> **DIRECTIONS FOR THIS TASK**: For the records below, output word for word the lines from the one with "1. R52→Y/S53→R changed" up to and including the one with "5. Y57→D/G105→N/Y110→V replaced". No pictures.

--- STORED DATA ---

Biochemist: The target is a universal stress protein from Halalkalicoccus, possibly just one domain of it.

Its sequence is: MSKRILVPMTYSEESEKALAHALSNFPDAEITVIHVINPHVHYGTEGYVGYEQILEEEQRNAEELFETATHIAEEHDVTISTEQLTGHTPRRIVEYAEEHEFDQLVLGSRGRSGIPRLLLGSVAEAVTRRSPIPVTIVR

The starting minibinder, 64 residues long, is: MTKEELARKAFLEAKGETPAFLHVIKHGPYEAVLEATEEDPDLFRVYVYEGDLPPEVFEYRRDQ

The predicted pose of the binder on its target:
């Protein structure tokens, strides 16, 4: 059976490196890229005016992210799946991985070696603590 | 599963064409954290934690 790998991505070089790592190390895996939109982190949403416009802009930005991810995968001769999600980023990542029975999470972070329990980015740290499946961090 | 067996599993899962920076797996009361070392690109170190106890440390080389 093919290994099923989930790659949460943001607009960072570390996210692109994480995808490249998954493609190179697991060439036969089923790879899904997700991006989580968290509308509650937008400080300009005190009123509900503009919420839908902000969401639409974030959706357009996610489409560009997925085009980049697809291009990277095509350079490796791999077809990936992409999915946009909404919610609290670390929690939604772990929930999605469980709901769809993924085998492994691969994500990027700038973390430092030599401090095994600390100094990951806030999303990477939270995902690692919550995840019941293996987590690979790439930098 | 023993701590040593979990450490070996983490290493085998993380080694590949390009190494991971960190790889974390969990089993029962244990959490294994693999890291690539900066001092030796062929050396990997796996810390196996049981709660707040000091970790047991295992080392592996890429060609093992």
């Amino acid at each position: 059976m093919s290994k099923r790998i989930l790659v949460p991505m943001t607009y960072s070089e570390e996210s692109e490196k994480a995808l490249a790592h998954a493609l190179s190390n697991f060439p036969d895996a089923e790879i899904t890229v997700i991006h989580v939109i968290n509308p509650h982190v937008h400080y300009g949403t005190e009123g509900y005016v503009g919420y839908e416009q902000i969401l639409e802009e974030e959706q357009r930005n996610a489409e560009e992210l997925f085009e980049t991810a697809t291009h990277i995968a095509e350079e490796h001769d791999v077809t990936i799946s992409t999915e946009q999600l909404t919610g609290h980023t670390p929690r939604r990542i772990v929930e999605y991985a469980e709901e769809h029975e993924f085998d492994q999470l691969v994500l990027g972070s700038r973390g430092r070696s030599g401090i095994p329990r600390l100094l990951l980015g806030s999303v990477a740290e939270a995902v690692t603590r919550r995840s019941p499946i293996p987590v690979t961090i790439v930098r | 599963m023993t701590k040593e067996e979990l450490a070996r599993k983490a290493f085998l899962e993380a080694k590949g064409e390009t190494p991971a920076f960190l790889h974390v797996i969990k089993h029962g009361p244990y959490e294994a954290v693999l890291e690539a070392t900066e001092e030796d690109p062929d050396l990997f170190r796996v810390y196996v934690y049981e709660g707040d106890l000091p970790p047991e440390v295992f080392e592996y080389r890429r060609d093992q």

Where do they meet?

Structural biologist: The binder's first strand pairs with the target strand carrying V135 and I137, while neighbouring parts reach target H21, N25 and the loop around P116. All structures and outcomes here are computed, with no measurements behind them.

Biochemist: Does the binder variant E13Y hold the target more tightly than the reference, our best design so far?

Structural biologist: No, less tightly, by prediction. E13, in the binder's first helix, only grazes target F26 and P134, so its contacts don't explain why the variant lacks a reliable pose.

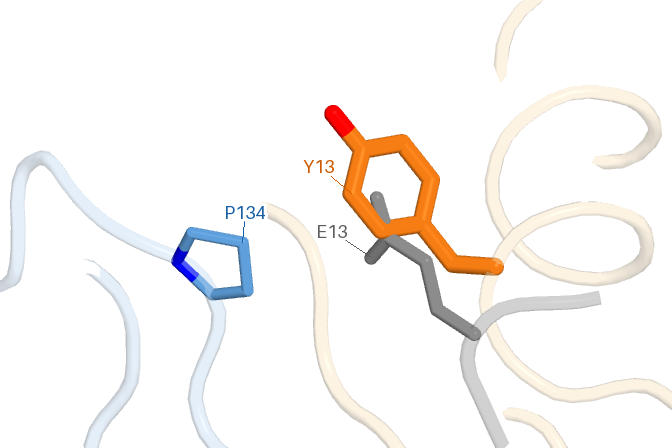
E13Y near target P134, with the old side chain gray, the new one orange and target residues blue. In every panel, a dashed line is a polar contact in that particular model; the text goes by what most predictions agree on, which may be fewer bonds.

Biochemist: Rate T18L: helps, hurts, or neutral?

---
--- STORED DATA ---

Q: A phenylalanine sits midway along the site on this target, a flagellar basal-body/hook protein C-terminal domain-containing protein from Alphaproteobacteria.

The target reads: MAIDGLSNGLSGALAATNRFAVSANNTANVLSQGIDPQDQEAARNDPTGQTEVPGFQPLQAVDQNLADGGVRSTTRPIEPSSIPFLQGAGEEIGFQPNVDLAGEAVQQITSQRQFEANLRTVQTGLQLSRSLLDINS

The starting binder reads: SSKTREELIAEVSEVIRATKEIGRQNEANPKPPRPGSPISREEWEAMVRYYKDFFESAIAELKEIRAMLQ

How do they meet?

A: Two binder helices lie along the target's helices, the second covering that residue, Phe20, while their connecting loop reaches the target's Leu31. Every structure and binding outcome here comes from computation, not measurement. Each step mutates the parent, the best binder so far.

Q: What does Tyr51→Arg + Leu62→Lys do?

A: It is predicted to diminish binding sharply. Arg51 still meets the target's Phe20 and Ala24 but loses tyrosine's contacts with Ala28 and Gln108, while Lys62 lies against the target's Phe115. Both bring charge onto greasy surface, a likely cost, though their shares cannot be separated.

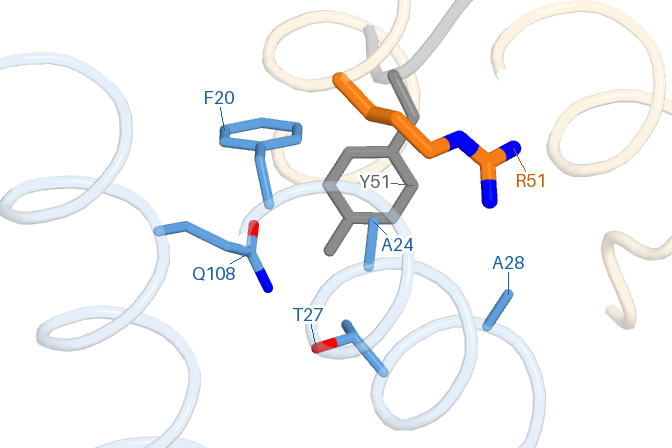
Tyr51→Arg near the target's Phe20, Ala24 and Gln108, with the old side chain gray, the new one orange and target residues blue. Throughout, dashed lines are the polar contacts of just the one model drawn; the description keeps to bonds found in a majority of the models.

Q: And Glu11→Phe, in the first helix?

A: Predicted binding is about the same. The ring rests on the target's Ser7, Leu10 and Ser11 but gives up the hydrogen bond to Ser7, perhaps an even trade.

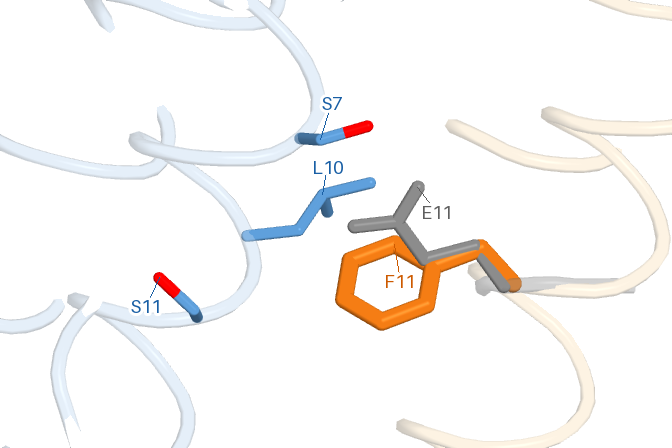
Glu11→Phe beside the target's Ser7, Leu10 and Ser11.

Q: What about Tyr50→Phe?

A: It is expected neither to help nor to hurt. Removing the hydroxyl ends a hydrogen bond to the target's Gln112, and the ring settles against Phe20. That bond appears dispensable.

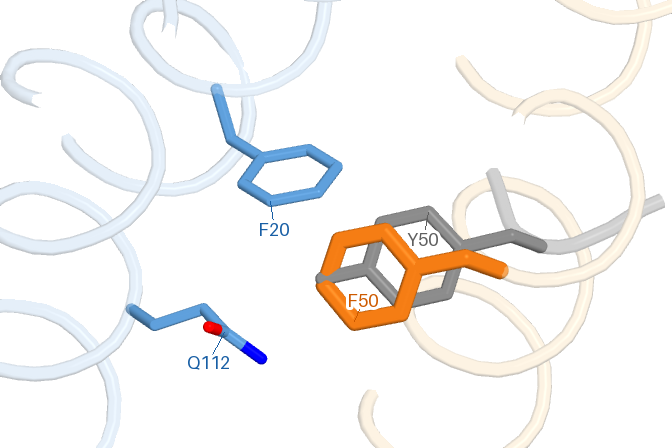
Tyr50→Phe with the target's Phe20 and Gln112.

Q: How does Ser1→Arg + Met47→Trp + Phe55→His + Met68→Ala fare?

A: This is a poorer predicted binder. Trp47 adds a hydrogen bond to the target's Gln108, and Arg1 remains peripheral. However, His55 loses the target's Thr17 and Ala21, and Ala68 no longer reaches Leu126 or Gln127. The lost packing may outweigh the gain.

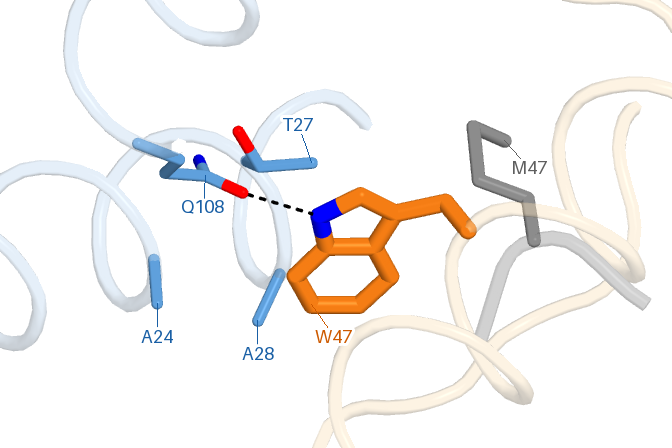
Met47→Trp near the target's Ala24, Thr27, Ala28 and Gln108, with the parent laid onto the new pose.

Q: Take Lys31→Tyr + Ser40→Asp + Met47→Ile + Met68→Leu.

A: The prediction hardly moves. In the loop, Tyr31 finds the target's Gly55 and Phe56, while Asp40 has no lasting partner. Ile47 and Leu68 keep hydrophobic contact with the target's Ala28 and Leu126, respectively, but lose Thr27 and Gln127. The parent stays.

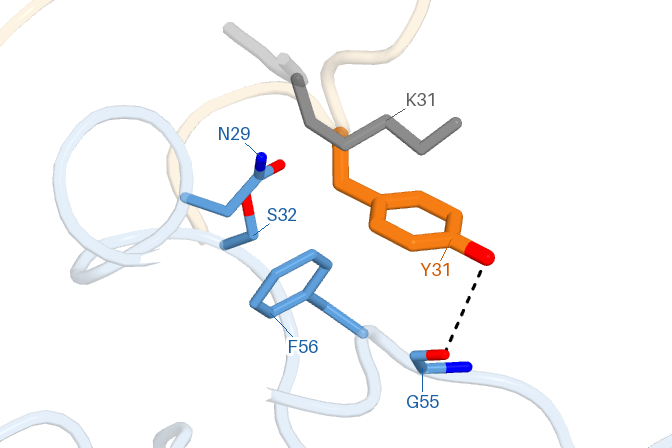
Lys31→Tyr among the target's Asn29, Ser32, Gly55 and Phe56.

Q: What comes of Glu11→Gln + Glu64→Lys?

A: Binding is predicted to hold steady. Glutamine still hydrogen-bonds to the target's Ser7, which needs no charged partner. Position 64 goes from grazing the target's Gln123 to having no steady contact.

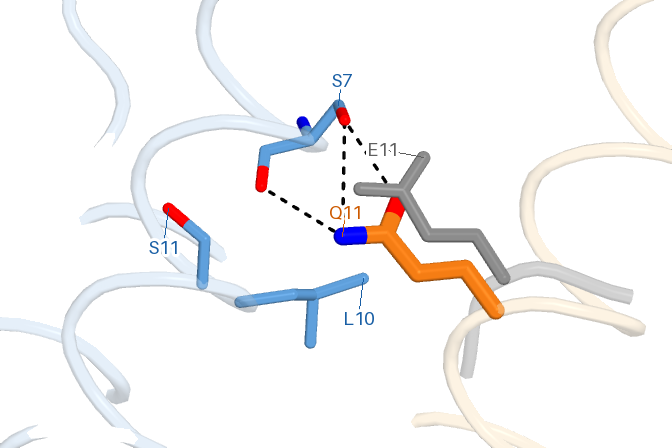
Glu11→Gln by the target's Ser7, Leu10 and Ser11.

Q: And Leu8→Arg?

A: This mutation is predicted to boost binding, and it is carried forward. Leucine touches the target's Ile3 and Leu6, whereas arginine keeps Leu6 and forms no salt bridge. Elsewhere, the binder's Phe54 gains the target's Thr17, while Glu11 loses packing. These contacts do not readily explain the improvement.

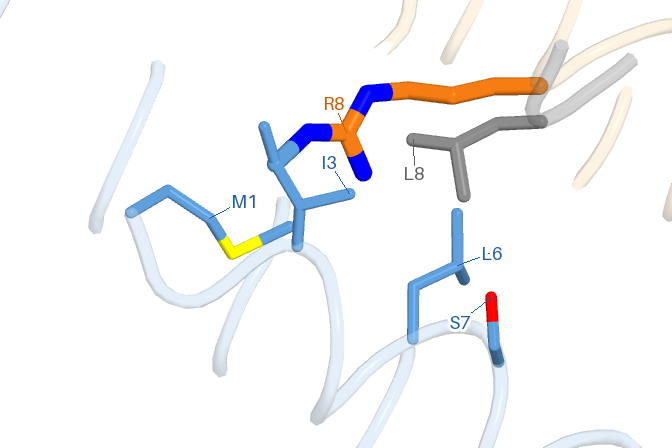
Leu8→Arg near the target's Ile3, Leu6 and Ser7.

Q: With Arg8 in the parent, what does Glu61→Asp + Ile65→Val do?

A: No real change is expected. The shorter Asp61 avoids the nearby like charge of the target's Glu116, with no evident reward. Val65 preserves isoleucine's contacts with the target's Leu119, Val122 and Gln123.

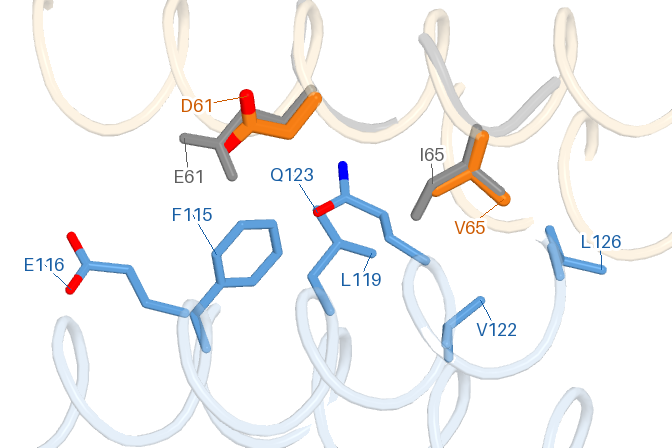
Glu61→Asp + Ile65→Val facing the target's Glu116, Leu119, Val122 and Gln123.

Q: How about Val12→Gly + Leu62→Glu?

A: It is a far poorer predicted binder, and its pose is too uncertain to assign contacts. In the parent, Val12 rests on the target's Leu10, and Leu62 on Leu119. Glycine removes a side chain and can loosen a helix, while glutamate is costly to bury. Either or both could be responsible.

---
--- STORED DATA ---

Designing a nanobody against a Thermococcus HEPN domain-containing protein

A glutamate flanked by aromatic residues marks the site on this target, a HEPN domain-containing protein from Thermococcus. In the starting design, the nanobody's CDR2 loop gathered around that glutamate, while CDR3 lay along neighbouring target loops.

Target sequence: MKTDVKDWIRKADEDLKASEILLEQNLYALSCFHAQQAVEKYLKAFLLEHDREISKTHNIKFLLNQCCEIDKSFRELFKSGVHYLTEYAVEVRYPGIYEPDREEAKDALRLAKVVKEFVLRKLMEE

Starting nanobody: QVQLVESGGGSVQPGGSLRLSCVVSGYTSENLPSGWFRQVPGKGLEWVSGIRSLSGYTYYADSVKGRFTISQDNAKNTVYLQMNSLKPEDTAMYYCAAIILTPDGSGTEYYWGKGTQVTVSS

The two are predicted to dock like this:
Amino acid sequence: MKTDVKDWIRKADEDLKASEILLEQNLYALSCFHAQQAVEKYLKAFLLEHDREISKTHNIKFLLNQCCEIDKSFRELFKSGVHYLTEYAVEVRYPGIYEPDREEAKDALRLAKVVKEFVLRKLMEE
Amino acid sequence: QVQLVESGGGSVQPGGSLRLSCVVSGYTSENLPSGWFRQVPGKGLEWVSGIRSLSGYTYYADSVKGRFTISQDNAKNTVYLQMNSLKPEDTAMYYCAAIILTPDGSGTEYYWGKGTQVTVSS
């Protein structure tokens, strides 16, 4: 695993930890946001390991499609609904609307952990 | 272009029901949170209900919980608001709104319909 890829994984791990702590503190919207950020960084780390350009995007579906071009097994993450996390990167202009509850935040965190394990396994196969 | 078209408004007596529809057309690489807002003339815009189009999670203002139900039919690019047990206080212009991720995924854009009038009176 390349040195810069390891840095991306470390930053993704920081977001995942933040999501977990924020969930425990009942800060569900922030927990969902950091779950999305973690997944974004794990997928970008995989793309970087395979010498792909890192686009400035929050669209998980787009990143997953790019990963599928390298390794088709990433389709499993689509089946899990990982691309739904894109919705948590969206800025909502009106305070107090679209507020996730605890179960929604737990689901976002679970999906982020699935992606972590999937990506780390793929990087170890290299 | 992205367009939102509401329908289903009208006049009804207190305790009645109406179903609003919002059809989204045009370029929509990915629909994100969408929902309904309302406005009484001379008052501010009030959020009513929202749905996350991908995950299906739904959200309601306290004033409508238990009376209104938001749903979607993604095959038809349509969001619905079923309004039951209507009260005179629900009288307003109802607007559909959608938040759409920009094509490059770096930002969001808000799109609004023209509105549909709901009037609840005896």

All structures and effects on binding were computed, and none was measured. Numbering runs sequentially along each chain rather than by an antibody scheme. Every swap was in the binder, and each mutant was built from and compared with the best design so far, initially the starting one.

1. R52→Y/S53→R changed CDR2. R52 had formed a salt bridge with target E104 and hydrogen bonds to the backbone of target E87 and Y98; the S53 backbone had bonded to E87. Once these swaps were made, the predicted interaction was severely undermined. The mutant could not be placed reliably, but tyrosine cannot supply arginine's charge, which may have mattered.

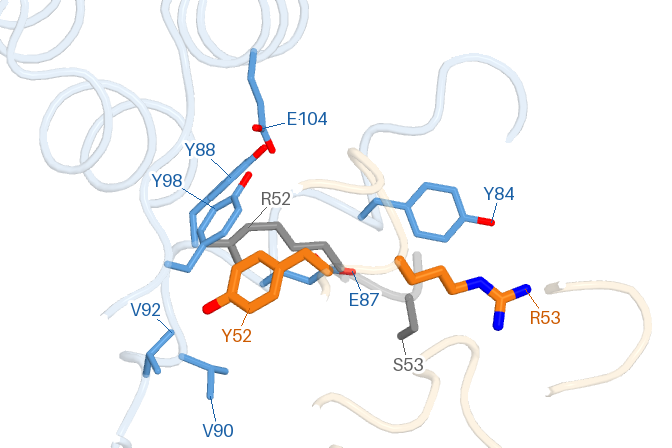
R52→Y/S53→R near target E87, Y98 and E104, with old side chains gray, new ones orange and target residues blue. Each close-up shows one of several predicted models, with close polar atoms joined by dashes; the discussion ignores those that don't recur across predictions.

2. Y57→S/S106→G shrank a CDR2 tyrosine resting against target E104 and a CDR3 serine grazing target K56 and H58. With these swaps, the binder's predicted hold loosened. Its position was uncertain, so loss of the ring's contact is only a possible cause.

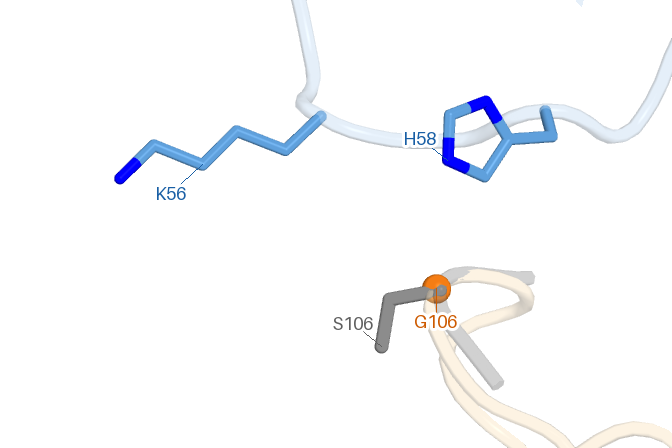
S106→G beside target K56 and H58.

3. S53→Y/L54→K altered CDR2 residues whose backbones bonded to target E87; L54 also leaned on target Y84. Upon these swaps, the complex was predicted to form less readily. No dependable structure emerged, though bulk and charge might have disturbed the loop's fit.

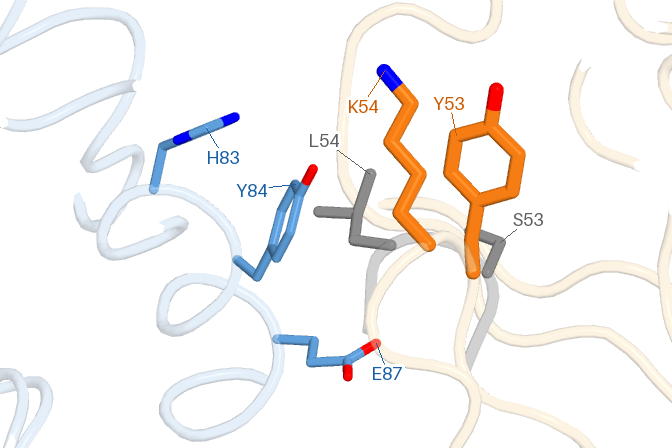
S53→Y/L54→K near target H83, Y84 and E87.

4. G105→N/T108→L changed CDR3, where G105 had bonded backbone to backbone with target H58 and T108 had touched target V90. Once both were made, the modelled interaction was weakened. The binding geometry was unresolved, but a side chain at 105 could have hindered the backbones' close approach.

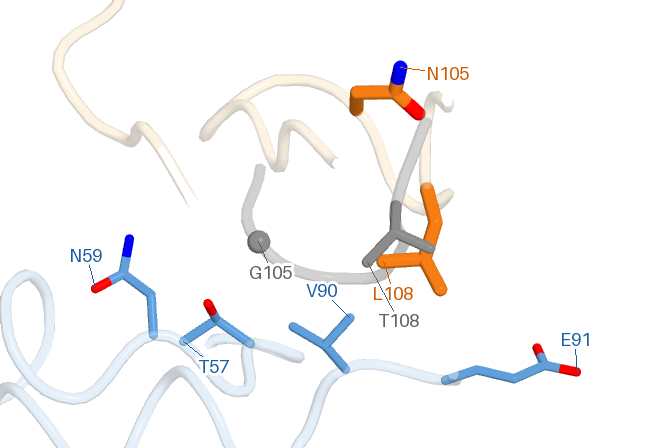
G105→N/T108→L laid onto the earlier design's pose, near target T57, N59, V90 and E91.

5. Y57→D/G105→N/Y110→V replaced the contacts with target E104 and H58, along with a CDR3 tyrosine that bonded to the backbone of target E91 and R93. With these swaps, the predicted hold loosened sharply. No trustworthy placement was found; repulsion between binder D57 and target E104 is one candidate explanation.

---

> **ANSWER AREA**:
1. R52→Y/S53→R changed CDR2. R52 had formed a salt bridge with target E104 and hydrogen bonds to the backbone of target E87 and Y98; the S53 backbone had bonded to E87. Once these swaps were made, the predicted interaction was severely undermined. The mutant could not be placed reliably, but tyrosine cannot supply arginine's charge, which may have mattered.

R52→Y/S53→R near target E87, Y98 and E104, with old side chains gray, new ones orange and target residues blue. Each close-up shows one of several predicted models, with close polar atoms joined by dashes; the discussion ignores those that don't recur across predictions.

2. Y57→S/S106→G shrank a CDR2 tyrosine resting against target E104 and a CDR3 serine grazing target K56 and H58. With these swaps, the binder's predicted hold loosened. Its position was uncertain, so loss of the ring's contact is only a possible cause.

S106→G beside target K56 and H58.

3. S53→Y/L54→K altered CDR2 residues whose backbones bonded to target E87; L54 also leaned on target Y84. Upon these swaps, the complex was predicted to form less readily. No dependable structure emerged, though bulk and charge might have disturbed the loop's fit.

S53→Y/L54→K near target H83, Y84 and E87.

4. G105→N/T108→L changed CDR3, where G105 had bonded backbone to backbone with target H58 and T108 had touched target V90. Once both were made, the modelled interaction was weakened. The binding geometry was unresolved, but a side chain at 105 could have hindered the backbones' close approach.

G105→N/T108→L laid onto the earlier design's pose, near target T57, N59, V90 and E91.

5. Y57→D/G105→N/Y110→V replaced the contacts with target E104 and H58, along with a CDR3 tyrosine that bonded to the backbone of target E91 and R93. With these swaps, the predicted hold loosened sharply. No trustworthy placement was found; repulsion between binder D57 and target E104 is one candidate explanation.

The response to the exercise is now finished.